▶ TASK STATEMENT:
Read through the entries below and copy each line where "scheme" turns up.

DATA EXTRACT below:

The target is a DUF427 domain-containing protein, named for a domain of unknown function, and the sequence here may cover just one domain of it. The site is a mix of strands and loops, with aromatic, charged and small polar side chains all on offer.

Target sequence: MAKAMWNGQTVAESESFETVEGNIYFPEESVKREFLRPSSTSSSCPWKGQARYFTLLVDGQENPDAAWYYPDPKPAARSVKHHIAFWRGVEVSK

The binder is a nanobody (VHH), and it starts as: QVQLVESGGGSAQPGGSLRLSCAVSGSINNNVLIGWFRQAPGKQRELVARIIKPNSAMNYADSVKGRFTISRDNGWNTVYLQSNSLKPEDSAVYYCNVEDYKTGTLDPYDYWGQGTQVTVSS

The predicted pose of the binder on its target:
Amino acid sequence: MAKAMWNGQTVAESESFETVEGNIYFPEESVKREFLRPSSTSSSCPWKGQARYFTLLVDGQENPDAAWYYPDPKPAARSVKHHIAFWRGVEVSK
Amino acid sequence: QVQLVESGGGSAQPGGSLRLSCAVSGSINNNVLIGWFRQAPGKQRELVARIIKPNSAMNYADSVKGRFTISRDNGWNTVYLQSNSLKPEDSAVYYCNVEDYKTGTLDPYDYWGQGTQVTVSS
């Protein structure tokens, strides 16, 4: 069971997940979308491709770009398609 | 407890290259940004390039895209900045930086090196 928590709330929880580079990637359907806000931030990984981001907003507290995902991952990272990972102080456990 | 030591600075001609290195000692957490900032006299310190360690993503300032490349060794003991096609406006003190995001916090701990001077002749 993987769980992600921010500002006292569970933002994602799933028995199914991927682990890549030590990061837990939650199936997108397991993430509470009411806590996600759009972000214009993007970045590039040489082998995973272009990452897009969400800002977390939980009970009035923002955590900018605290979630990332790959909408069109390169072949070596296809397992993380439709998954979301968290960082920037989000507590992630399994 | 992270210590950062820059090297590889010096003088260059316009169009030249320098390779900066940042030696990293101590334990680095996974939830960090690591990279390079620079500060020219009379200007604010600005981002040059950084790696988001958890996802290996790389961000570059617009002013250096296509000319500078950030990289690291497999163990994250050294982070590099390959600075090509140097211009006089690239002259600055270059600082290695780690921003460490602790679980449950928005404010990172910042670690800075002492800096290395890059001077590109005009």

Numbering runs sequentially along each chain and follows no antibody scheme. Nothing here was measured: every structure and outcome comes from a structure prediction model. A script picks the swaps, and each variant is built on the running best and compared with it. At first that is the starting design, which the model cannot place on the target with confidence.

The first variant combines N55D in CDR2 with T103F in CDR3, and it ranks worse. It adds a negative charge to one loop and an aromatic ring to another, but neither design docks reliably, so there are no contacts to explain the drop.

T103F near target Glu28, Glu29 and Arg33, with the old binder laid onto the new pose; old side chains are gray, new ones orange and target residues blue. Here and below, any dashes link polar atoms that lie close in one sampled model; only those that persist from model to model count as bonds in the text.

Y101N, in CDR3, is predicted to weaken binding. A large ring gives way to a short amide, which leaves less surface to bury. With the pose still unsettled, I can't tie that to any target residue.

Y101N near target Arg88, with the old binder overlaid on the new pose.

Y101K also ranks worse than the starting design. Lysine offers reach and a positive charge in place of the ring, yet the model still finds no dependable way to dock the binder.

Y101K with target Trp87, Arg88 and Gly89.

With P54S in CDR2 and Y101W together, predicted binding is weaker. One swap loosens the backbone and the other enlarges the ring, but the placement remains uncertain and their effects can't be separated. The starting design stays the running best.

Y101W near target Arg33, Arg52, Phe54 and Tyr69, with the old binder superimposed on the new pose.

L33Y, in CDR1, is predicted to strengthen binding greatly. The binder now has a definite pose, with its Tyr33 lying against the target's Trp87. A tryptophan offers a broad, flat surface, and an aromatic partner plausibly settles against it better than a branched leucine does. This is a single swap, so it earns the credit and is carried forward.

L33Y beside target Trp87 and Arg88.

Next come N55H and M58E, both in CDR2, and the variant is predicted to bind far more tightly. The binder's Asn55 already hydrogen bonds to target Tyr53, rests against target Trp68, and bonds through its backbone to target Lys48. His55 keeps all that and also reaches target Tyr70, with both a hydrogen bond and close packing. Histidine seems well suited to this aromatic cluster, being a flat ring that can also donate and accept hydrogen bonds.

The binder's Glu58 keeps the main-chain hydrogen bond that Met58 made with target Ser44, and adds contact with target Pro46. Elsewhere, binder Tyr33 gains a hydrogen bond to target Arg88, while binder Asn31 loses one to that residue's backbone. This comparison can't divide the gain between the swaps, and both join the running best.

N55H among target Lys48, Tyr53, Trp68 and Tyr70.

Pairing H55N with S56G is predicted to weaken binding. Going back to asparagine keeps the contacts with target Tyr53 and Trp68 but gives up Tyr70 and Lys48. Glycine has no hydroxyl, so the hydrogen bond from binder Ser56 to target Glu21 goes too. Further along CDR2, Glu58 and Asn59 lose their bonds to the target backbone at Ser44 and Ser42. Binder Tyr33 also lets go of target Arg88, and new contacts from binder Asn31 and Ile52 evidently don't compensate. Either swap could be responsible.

End of DATA EXTRACT.
DATA EXTRACT below:

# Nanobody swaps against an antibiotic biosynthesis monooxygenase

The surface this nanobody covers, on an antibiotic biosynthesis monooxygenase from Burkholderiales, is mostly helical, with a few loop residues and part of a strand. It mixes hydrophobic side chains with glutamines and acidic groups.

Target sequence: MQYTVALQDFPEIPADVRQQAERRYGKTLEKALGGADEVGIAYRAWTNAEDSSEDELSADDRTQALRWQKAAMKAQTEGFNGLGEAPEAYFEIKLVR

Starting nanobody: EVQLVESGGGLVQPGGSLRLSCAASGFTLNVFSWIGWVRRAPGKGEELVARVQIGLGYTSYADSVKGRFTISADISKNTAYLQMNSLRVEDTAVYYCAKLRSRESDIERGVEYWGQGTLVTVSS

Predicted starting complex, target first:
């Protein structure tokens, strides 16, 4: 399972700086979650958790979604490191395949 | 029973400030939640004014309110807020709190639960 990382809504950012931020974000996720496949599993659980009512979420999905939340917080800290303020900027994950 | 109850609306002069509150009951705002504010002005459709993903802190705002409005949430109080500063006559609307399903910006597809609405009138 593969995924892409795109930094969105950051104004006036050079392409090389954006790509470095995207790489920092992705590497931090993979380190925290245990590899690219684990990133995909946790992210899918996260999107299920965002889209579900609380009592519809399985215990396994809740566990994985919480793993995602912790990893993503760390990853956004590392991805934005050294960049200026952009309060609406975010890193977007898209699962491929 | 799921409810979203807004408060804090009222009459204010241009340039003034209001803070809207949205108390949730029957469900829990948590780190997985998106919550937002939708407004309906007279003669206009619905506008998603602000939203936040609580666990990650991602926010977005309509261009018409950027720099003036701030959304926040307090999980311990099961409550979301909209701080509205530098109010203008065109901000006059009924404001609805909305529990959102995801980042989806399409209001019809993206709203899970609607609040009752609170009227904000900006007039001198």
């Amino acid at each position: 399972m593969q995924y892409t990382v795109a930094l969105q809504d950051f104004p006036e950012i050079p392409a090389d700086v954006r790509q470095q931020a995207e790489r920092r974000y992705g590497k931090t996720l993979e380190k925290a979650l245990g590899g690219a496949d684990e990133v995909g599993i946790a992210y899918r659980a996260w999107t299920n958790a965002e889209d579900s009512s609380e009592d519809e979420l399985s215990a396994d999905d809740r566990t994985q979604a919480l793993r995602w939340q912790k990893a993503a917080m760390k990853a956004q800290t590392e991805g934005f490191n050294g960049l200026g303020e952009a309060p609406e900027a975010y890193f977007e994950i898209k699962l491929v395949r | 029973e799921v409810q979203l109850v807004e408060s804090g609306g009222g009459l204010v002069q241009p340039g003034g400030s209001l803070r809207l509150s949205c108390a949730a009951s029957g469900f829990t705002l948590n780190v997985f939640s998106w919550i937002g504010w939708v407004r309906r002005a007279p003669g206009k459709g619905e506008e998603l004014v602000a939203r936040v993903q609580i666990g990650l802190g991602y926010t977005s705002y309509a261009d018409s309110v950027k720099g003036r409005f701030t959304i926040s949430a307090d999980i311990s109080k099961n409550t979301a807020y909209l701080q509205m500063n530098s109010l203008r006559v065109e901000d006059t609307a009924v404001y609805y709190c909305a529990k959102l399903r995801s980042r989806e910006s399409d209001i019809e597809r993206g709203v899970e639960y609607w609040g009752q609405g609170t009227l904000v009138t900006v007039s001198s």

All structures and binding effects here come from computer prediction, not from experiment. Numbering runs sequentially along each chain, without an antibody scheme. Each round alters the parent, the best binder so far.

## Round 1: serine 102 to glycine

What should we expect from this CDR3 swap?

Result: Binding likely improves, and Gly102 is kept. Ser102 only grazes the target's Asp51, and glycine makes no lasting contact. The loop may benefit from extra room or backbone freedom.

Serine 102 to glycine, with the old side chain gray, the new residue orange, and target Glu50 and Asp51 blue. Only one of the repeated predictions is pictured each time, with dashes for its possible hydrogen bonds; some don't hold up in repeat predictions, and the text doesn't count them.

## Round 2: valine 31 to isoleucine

End of DATA EXTRACT.

▶ ANSWER SPACE:
Numbering runs sequentially along each chain and follows no antibody scheme. Nothing here was measured: every structure and outcome comes from a structure prediction model. A script picks the swaps, and each variant is built on the running best and compared with it. At first that is the starting design, which the model cannot place on the target with confidence.
All structures and binding effects here come from computer prediction, not from experiment. Numbering runs sequentially along each chain, without an antibody scheme. Each round alters the parent, the best binder so far.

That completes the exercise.